** WHAT IS REQUIRED **
Reproduce from the records below, with no pictures, exactly the lines between the one containing "Student: Binder Arg54" and the one containing "Student: Binder Val47", inclusive.

Dataset records:
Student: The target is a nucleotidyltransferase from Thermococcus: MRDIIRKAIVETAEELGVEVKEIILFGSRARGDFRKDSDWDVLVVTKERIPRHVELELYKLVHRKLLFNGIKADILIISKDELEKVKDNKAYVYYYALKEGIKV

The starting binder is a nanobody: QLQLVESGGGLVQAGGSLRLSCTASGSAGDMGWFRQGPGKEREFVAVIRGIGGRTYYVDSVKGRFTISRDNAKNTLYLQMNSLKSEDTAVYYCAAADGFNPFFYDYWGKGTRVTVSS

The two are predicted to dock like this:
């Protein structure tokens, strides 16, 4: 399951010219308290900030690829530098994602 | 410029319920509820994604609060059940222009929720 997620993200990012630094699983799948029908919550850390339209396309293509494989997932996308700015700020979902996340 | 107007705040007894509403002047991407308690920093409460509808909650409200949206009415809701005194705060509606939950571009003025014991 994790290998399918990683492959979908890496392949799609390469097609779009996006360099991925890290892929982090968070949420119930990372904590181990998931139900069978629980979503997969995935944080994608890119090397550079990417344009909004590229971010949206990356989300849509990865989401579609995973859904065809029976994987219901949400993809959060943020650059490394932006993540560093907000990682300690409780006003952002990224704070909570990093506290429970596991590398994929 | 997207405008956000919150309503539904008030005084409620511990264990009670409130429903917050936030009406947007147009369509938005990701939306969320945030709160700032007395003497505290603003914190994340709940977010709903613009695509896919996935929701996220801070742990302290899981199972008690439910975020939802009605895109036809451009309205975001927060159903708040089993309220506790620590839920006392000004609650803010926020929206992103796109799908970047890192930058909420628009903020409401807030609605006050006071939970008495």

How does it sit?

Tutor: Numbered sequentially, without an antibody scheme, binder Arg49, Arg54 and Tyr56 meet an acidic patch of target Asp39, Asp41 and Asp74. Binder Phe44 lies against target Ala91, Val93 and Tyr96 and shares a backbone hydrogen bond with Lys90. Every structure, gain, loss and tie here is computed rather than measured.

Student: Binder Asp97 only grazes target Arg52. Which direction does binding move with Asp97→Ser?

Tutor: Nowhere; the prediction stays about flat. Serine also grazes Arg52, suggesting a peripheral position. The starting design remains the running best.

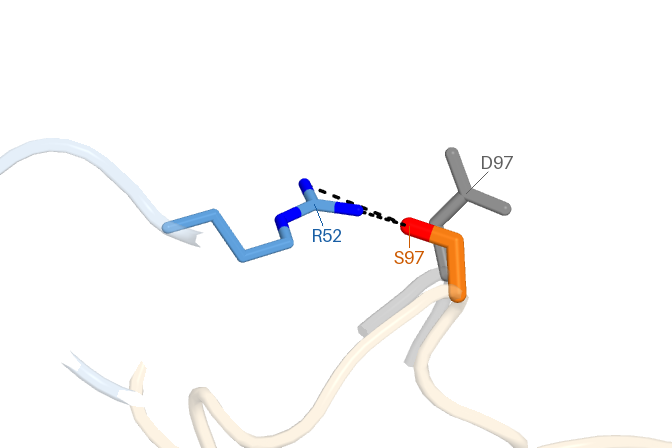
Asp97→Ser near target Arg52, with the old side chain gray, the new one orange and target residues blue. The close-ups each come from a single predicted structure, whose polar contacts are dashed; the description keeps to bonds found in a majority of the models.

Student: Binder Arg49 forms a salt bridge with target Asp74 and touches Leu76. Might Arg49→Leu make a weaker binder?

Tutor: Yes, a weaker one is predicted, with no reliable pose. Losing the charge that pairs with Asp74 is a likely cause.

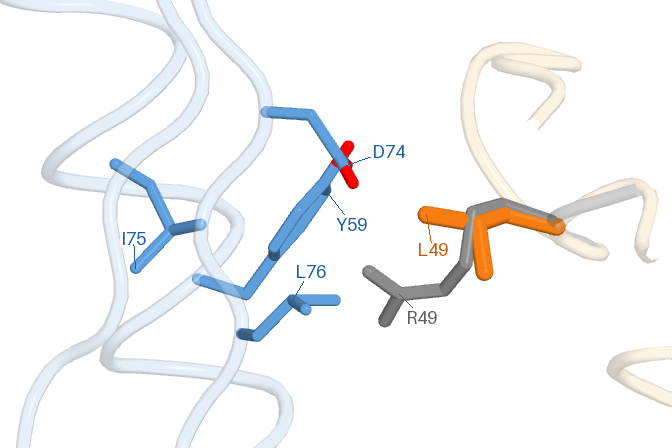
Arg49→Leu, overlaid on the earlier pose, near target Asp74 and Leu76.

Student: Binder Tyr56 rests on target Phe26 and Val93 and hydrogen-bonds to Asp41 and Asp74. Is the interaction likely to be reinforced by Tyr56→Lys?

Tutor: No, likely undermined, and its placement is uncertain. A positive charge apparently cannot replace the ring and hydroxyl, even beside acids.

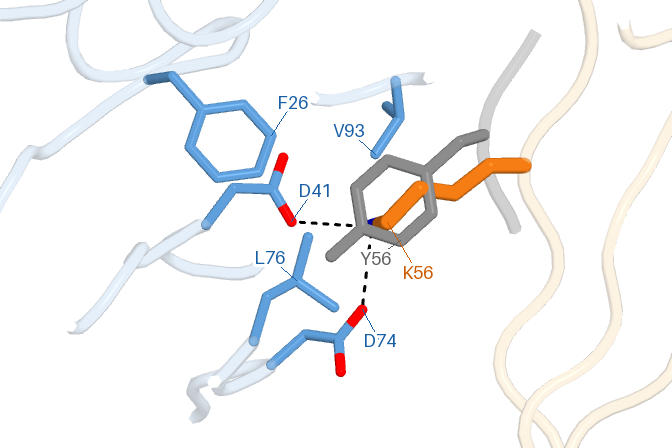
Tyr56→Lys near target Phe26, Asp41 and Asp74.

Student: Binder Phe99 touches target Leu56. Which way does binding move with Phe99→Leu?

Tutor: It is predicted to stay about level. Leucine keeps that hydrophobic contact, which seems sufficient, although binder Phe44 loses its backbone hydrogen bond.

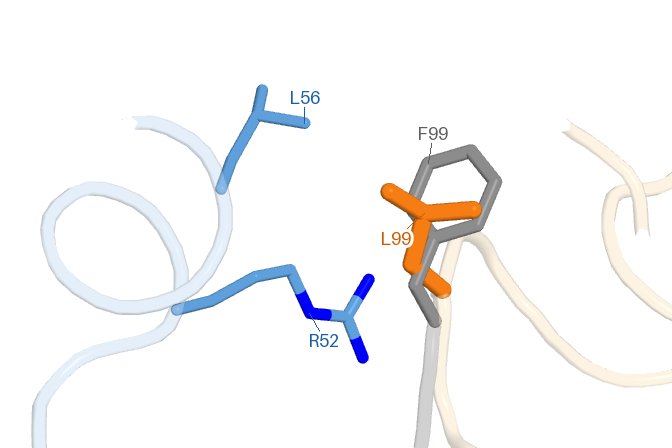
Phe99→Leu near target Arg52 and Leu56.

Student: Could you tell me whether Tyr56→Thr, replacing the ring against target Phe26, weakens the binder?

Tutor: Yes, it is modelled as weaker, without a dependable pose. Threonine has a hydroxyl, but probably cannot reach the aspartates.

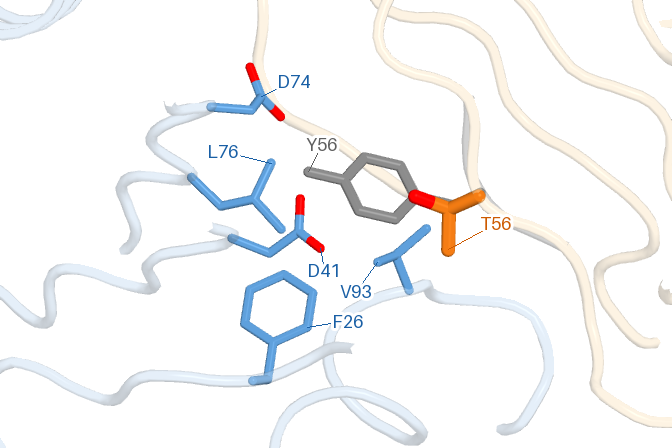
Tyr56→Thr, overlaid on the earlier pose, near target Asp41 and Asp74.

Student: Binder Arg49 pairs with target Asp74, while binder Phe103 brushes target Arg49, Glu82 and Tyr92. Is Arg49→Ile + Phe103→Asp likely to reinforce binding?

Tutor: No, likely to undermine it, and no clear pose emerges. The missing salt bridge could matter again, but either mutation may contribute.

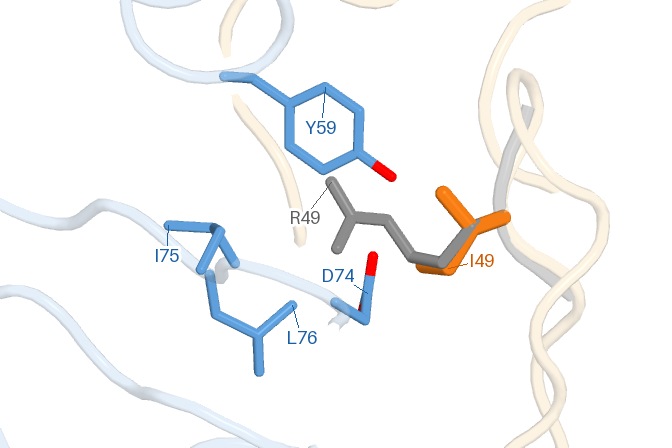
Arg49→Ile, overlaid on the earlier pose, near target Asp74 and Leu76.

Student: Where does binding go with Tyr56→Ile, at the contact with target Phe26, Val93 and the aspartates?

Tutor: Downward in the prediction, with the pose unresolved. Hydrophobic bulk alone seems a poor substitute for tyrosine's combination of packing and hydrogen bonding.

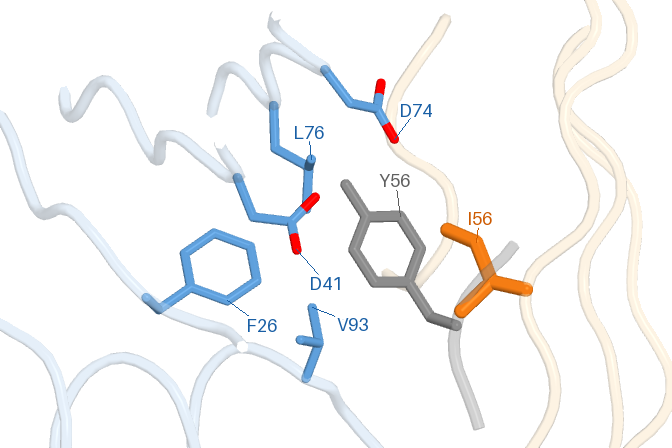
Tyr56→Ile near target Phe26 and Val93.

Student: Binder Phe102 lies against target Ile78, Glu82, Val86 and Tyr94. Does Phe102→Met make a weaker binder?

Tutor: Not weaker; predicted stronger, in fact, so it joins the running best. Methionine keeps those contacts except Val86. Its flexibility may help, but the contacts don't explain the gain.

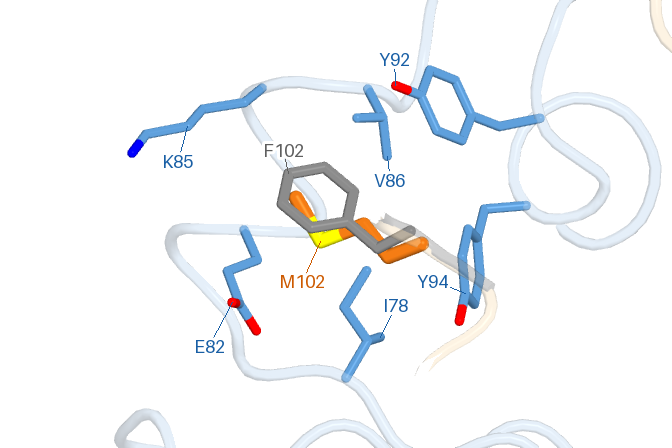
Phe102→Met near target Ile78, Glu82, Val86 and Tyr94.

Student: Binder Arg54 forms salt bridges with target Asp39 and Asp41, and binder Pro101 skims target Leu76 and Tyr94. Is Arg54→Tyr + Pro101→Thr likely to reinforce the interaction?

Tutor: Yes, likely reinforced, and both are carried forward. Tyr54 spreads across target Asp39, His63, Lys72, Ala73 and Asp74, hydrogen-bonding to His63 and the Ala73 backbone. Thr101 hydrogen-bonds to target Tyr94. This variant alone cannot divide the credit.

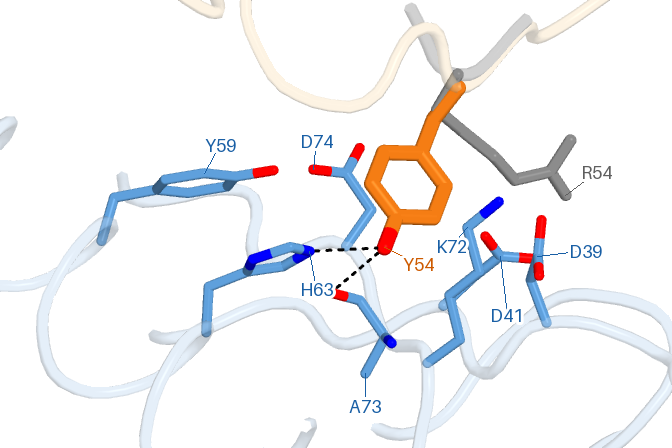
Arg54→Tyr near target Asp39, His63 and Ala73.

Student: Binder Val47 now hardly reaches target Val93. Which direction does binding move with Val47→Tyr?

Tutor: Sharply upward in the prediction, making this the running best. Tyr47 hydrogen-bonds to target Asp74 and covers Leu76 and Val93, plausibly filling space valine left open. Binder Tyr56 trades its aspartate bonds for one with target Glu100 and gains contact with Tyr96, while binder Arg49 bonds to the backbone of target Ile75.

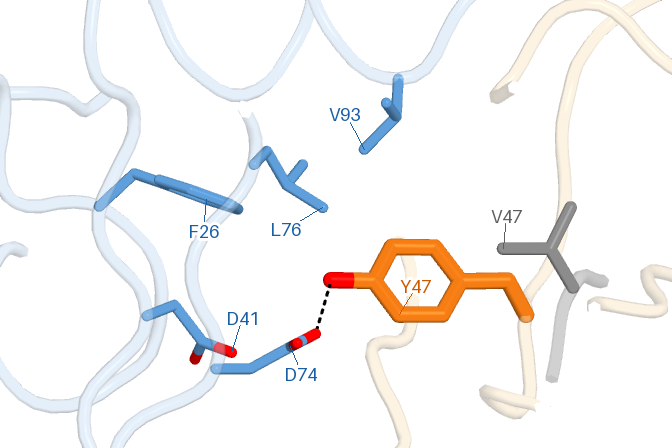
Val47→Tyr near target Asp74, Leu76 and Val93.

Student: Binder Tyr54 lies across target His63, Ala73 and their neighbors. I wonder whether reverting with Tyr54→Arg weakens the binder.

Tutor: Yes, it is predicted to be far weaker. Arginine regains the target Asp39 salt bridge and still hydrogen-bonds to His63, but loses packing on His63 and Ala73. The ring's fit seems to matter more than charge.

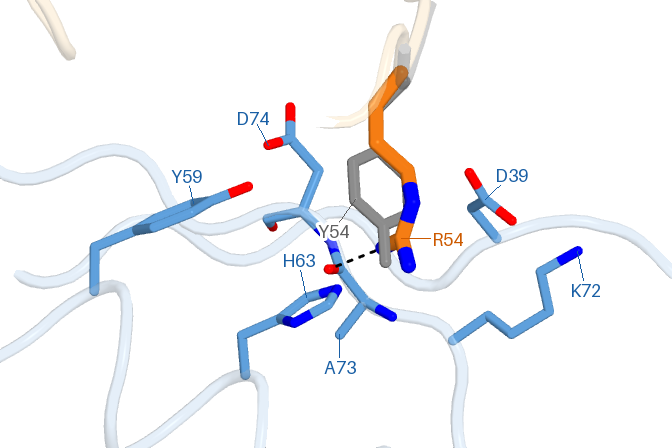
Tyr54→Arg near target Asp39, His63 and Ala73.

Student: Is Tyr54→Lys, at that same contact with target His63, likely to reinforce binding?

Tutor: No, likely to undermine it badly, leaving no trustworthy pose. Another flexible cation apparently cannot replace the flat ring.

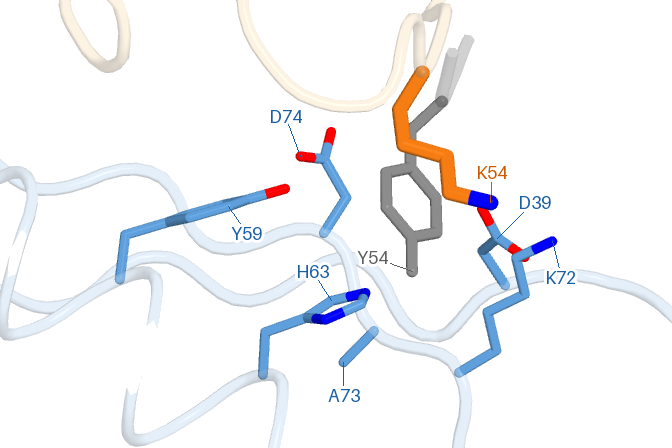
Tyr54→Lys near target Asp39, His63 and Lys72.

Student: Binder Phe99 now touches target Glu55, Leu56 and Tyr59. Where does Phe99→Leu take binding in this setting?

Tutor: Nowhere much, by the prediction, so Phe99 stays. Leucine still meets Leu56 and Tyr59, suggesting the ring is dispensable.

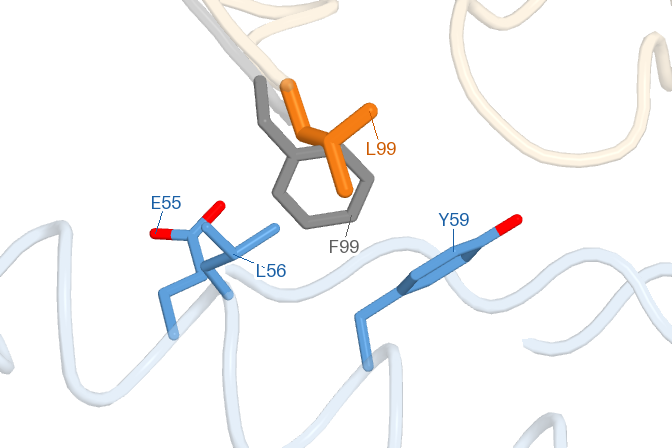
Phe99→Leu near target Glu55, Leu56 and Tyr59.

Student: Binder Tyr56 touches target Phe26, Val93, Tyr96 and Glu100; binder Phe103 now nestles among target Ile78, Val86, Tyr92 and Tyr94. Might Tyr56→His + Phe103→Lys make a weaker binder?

** FINISHED EXERCISE **
Student: Binder Arg54 forms salt bridges with target Asp39 and Asp41, and binder Pro101 skims target Leu76 and Tyr94. Is Arg54→Tyr + Pro101→Thr likely to reinforce the interaction?

Tutor: Yes, likely reinforced, and both are carried forward. Tyr54 spreads across target Asp39, His63, Lys72, Ala73 and Asp74, hydrogen-bonding to His63 and the Ala73 backbone. Thr101 hydrogen-bonds to target Tyr94. This variant alone cannot divide the credit.

Arg54→Tyr near target Asp39, His63 and Ala73.

Student: Binder Val47 now hardly reaches target Val93. Which direction does binding move with Val47→Tyr?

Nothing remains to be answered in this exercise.